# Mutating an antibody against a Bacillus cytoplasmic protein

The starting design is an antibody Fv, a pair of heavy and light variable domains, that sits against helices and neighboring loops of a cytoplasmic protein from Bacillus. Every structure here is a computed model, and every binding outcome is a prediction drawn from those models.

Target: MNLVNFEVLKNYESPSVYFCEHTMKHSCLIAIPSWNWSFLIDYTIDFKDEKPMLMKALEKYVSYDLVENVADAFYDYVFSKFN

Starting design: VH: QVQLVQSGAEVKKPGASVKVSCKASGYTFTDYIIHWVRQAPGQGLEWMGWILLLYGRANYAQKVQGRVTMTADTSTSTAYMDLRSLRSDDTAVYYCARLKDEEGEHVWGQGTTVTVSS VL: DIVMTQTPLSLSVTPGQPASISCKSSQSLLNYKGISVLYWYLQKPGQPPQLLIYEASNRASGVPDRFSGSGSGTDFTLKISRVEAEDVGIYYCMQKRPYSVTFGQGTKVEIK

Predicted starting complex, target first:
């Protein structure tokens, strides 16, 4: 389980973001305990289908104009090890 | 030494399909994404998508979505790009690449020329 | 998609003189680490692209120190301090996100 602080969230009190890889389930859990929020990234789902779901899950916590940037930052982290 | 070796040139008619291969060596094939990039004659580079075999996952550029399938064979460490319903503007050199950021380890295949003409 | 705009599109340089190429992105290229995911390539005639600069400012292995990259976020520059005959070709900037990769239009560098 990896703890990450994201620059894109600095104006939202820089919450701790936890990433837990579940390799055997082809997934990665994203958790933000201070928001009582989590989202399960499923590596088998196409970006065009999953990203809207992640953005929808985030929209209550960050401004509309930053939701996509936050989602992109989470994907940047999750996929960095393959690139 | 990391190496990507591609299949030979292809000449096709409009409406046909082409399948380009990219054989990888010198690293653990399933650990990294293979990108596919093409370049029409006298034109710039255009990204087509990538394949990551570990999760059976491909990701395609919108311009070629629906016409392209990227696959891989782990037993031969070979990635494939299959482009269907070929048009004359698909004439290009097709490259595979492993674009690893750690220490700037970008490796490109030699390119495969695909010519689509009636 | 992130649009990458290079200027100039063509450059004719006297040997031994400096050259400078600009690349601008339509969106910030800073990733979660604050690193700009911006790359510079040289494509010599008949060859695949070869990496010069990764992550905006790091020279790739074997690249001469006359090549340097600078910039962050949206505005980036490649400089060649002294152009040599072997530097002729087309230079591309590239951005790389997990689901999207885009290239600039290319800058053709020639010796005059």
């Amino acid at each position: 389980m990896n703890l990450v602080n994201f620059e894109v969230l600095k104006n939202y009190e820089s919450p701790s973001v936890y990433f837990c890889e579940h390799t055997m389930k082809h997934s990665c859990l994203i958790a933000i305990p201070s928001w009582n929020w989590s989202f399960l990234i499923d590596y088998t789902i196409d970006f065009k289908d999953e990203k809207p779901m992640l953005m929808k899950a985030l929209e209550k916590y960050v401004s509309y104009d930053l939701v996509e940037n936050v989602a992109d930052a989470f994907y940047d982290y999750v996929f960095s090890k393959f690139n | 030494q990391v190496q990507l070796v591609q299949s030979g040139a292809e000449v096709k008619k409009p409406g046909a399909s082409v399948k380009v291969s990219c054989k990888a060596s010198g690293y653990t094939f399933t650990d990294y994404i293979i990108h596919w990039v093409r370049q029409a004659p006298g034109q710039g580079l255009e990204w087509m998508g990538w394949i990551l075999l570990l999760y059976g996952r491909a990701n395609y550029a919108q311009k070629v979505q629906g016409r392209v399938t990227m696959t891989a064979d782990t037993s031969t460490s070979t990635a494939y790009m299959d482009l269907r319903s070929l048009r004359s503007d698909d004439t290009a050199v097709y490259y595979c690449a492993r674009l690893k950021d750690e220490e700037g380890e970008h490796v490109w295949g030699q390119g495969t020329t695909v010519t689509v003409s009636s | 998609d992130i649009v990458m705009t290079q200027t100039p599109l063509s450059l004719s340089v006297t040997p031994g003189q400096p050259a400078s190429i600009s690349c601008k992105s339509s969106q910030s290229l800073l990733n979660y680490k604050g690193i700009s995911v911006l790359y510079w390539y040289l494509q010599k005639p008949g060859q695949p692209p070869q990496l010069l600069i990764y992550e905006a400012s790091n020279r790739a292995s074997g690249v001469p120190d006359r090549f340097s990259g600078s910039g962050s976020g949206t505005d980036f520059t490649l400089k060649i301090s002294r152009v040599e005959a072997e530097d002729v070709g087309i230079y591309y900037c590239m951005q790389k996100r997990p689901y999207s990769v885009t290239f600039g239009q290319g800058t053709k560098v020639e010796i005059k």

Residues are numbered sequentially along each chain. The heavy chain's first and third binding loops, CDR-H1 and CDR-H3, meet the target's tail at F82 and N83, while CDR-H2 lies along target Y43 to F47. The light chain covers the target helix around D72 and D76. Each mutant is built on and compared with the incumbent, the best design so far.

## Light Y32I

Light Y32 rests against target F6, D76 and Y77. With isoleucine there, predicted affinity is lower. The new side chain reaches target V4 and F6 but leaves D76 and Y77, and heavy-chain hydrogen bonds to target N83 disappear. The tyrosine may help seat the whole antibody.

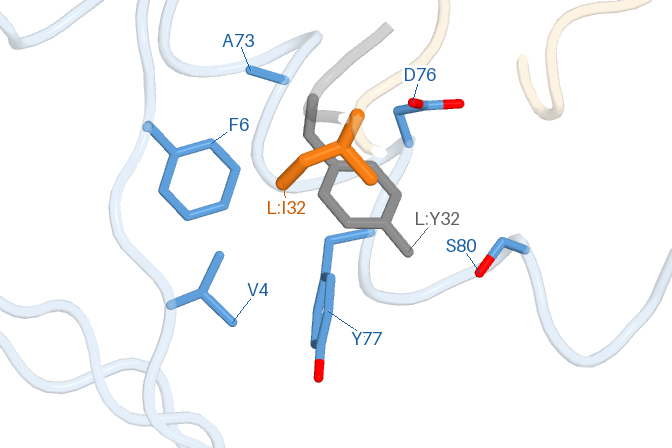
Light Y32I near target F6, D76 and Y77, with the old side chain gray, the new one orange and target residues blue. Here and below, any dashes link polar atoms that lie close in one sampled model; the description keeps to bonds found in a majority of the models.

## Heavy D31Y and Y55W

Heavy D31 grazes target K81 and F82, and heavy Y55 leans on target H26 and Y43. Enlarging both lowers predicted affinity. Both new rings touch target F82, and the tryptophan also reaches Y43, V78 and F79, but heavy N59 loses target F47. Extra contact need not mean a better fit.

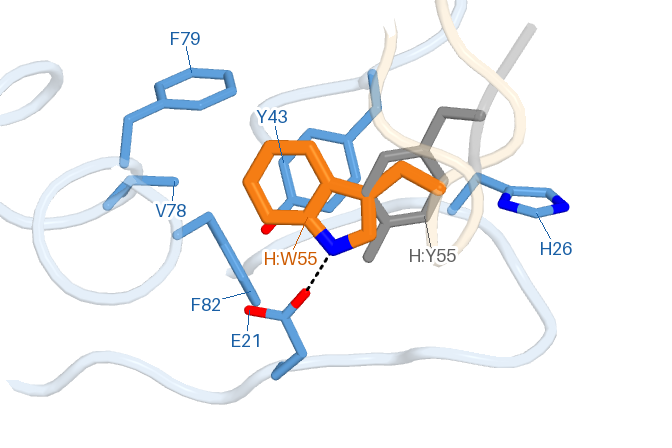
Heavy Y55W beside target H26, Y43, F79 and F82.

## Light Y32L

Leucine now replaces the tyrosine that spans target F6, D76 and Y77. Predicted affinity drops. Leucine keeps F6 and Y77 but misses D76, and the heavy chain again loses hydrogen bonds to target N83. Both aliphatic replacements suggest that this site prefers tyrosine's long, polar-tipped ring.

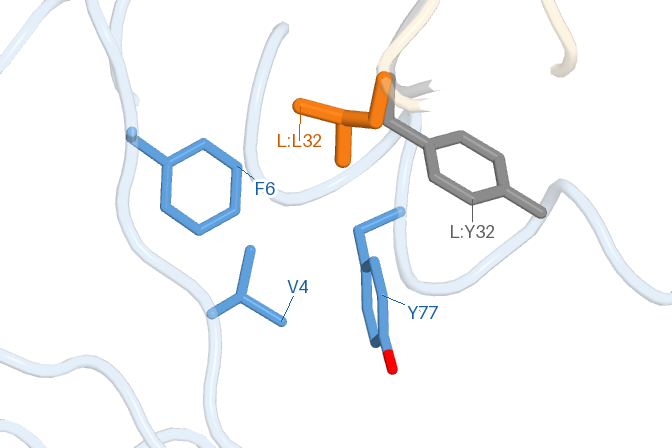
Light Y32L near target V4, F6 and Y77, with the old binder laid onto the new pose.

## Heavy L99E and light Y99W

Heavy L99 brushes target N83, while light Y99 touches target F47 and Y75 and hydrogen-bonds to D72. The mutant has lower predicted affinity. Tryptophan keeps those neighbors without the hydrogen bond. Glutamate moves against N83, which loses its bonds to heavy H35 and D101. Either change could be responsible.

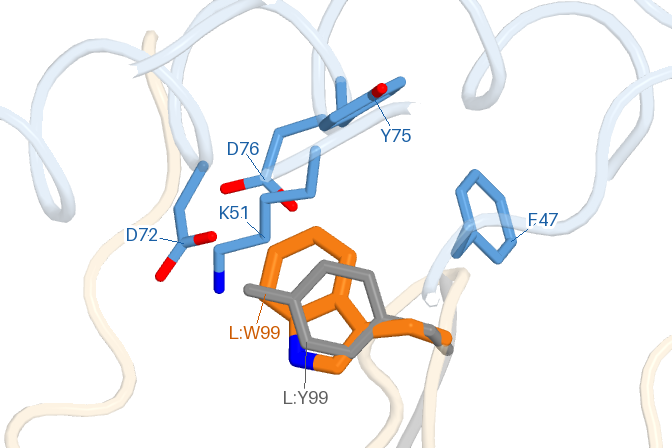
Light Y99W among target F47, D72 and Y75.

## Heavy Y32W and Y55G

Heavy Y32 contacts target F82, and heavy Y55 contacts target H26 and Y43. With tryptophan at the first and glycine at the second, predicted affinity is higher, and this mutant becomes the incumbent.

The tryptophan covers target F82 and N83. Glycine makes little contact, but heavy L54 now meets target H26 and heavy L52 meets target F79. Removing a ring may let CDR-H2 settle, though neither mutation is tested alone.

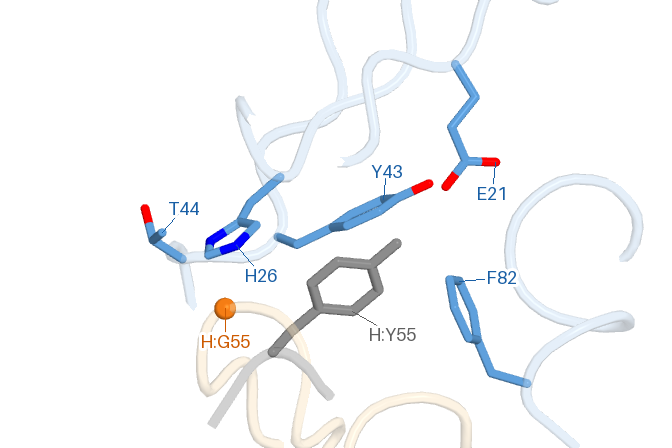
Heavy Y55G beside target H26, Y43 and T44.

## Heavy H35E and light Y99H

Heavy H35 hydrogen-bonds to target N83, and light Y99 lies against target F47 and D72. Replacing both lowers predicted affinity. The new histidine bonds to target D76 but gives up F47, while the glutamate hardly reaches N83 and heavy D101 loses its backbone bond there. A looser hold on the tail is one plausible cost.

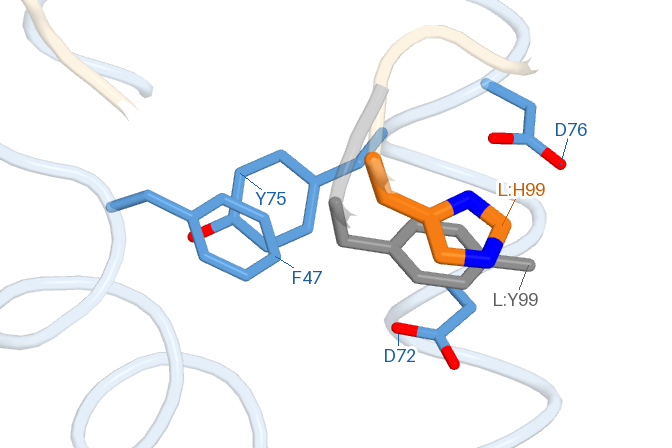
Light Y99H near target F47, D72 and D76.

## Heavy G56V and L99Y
# # # #
Prompt:
Only the text is to be copied: please reproduce the records exactly and drop the pictures.

Response:
# Mutating an antibody against a Bacillus cytoplasmic protein

The starting design is an antibody Fv, a pair of heavy and light variable domains, that sits against helices and neighboring loops of a cytoplasmic protein from Bacillus. Every structure here is a computed model, and every binding outcome is a prediction drawn from those models.

Target: MNLVNFEVLKNYESPSVYFCEHTMKHSCLIAIPSWNWSFLIDYTIDFKDEKPMLMKALEKYVSYDLVENVADAFYDYVFSKFN

Starting design: VH: QVQLVQSGAEVKKPGASVKVSCKASGYTFTDYIIHWVRQAPGQGLEWMGWILLLYGRANYAQKVQGRVTMTADTSTSTAYMDLRSLRSDDTAVYYCARLKDEEGEHVWGQGTTVTVSS VL: DIVMTQTPLSLSVTPGQPASISCKSSQSLLNYKGISVLYWYLQKPGQPPQLLIYEASNRASGVPDRFSGSGSGTDFTLKISRVEAEDVGIYYCMQKRPYSVTFGQGTKVEIK

Predicted starting complex, target first:
């Protein structure tokens, strides 16, 4: 389980973001305990289908104009090890 | 030494399909994404998508979505790009690449020329 | 998609003189680490692209120190301090996100 602080969230009190890889389930859990929020990234789902779901899950916590940037930052982290 | 070796040139008619291969060596094939990039004659580079075999996952550029399938064979460490319903503007050199950021380890295949003409 | 705009599109340089190429992105290229995911390539005639600069400012292995990259976020520059005959070709900037990769239009560098 990896703890990450994201620059894109600095104006939202820089919450701790936890990433837990579940390799055997082809997934990665994203958790933000201070928001009582989590989202399960499923590596088998196409970006065009999953990203809207992640953005929808985030929209209550960050401004509309930053939701996509936050989602992109989470994907940047999750996929960095393959690139 | 990391190496990507591609299949030979292809000449096709409009409406046909082409399948380009990219054989990888010198690293653990399933650990990294293979990108596919093409370049029409006298034109710039255009990204087509990538394949990551570990999760059976491909990701395609919108311009070629629906016409392209990227696959891989782990037993031969070979990635494939299959482009269907070929048009004359698909004439290009097709490259595979492993674009690893750690220490700037970008490796490109030699390119495969695909010519689509009636 | 992130649009990458290079200027100039063509450059004719006297040997031994400096050259400078600009690349601008339509969106910030800073990733979660604050690193700009911006790359510079040289494509010599008949060859695949070869990496010069990764992550905006790091020279790739074997690249001469006359090549340097600078910039962050949206505005980036490649400089060649002294152009040599072997530097002729087309230079591309590239951005790389997990689901999207885009290239600039290319800058053709020639010796005059």
């Amino acid at each position: 389980m990896n703890l990450v602080n994201f620059e894109v969230l600095k104006n939202y009190e820089s919450p701790s973001v936890y990433f837990c890889e579940h390799t055997m389930k082809h997934s990665c859990l994203i958790a933000i305990p201070s928001w009582n929020w989590s989202f399960l990234i499923d590596y088998t789902i196409d970006f065009k289908d999953e990203k809207p779901m992640l953005m929808k899950a985030l929209e209550k916590y960050v401004s509309y104009d930053l939701v996509e940037n936050v989602a992109d930052a989470f994907y940047d982290y999750v996929f960095s090890k393959f690139n | 030494q990391v190496q990507l070796v591609q299949s030979g040139a292809e000449v096709k008619k409009p409406g046909a399909s082409v399948k380009v291969s990219c054989k990888a060596s010198g690293y653990t094939f399933t650990d990294y994404i293979i990108h596919w990039v093409r370049q029409a004659p006298g034109q710039g580079l255009e990204w087509m998508g990538w394949i990551l075999l570990l999760y059976g996952r491909a990701n395609y550029a919108q311009k070629v979505q629906g016409r392209v399938t990227m696959t891989a064979d782990t037993s031969t460490s070979t990635a494939y790009m299959d482009l269907r319903s070929l048009r004359s503007d698909d004439t290009a050199v097709y490259y595979c690449a492993r674009l690893k950021d750690e220490e700037g380890e970008h490796v490109w295949g030699q390119g495969t020329t695909v010519t689509v003409s009636s | 998609d992130i649009v990458m705009t290079q200027t100039p599109l063509s450059l004719s340089v006297t040997p031994g003189q400096p050259a400078s190429i600009s690349c601008k992105s339509s969106q910030s290229l800073l990733n979660y680490k604050g690193i700009s995911v911006l790359y510079w390539y040289l494509q010599k005639p008949g060859q695949p692209p070869q990496l010069l600069i990764y992550e905006a400012s790091n020279r790739a292995s074997g690249v001469p120190d006359r090549f340097s990259g600078s910039g962050s976020g949206t505005d980036f520059t490649l400089k060649i301090s002294r152009v040599e005959a072997e530097d002729v070709g087309i230079y591309y900037c590239m951005q790389k996100r997990p689901y999207s990769v885009t290239f600039g239009q290319g800058t053709k560098v020639e010796i005059k």

Residues are numbered sequentially along each chain. The heavy chain's first and third binding loops, CDR-H1 and CDR-H3, meet the target's tail at F82 and N83, while CDR-H2 lies along target Y43 to F47. The light chain covers the target helix around D72 and D76. Each mutant is built on and compared with the incumbent, the best design so far.

## Light Y32I

Light Y32 rests against target F6, D76 and Y77. With isoleucine there, predicted affinity is lower. The new side chain reaches target V4 and F6 but leaves D76 and Y77, and heavy-chain hydrogen bonds to target N83 disappear. The tyrosine may help seat the whole antibody.

Light Y32I near target F6, D76 and Y77, with the old side chain gray, the new one orange and target residues blue. Here and below, any dashes link polar atoms that lie close in one sampled model; the description keeps to bonds found in a majority of the models.

## Heavy D31Y and Y55W

Heavy D31 grazes target K81 and F82, and heavy Y55 leans on target H26 and Y43. Enlarging both lowers predicted affinity. Both new rings touch target F82, and the tryptophan also reaches Y43, V78 and F79, but heavy N59 loses target F47. Extra contact need not mean a better fit.

Heavy Y55W beside target H26, Y43, F79 and F82.

## Light Y32L

Leucine now replaces the tyrosine that spans target F6, D76 and Y77. Predicted affinity drops. Leucine keeps F6 and Y77 but misses D76, and the heavy chain again loses hydrogen bonds to target N83. Both aliphatic replacements suggest that this site prefers tyrosine's long, polar-tipped ring.

Light Y32L near target V4, F6 and Y77, with the old binder laid onto the new pose.

## Heavy L99E and light Y99W

Heavy L99 brushes target N83, while light Y99 touches target F47 and Y75 and hydrogen-bonds to D72. The mutant has lower predicted affinity. Tryptophan keeps those neighbors without the hydrogen bond. Glutamate moves against N83, which loses its bonds to heavy H35 and D101. Either change could be responsible.

Light Y99W among target F47, D72 and Y75.

## Heavy Y32W and Y55G

Heavy Y32 contacts target F82, and heavy Y55 contacts target H26 and Y43. With tryptophan at the first and glycine at the second, predicted affinity is higher, and this mutant becomes the incumbent.

The tryptophan covers target F82 and N83. Glycine makes little contact, but heavy L54 now meets target H26 and heavy L52 meets target F79. Removing a ring may let CDR-H2 settle, though neither mutation is tested alone.

Heavy Y55G beside target H26, Y43 and T44.

## Heavy H35E and light Y99H

Heavy H35 hydrogen-bonds to target N83, and light Y99 lies against target F47 and D72. Replacing both lowers predicted affinity. The new histidine bonds to target D76 but gives up F47, while the glutamate hardly reaches N83 and heavy D101 loses its backbone bond there. A looser hold on the tail is one plausible cost.

Light Y99H near target F47, D72 and D76.

## Heavy G56V and L99Y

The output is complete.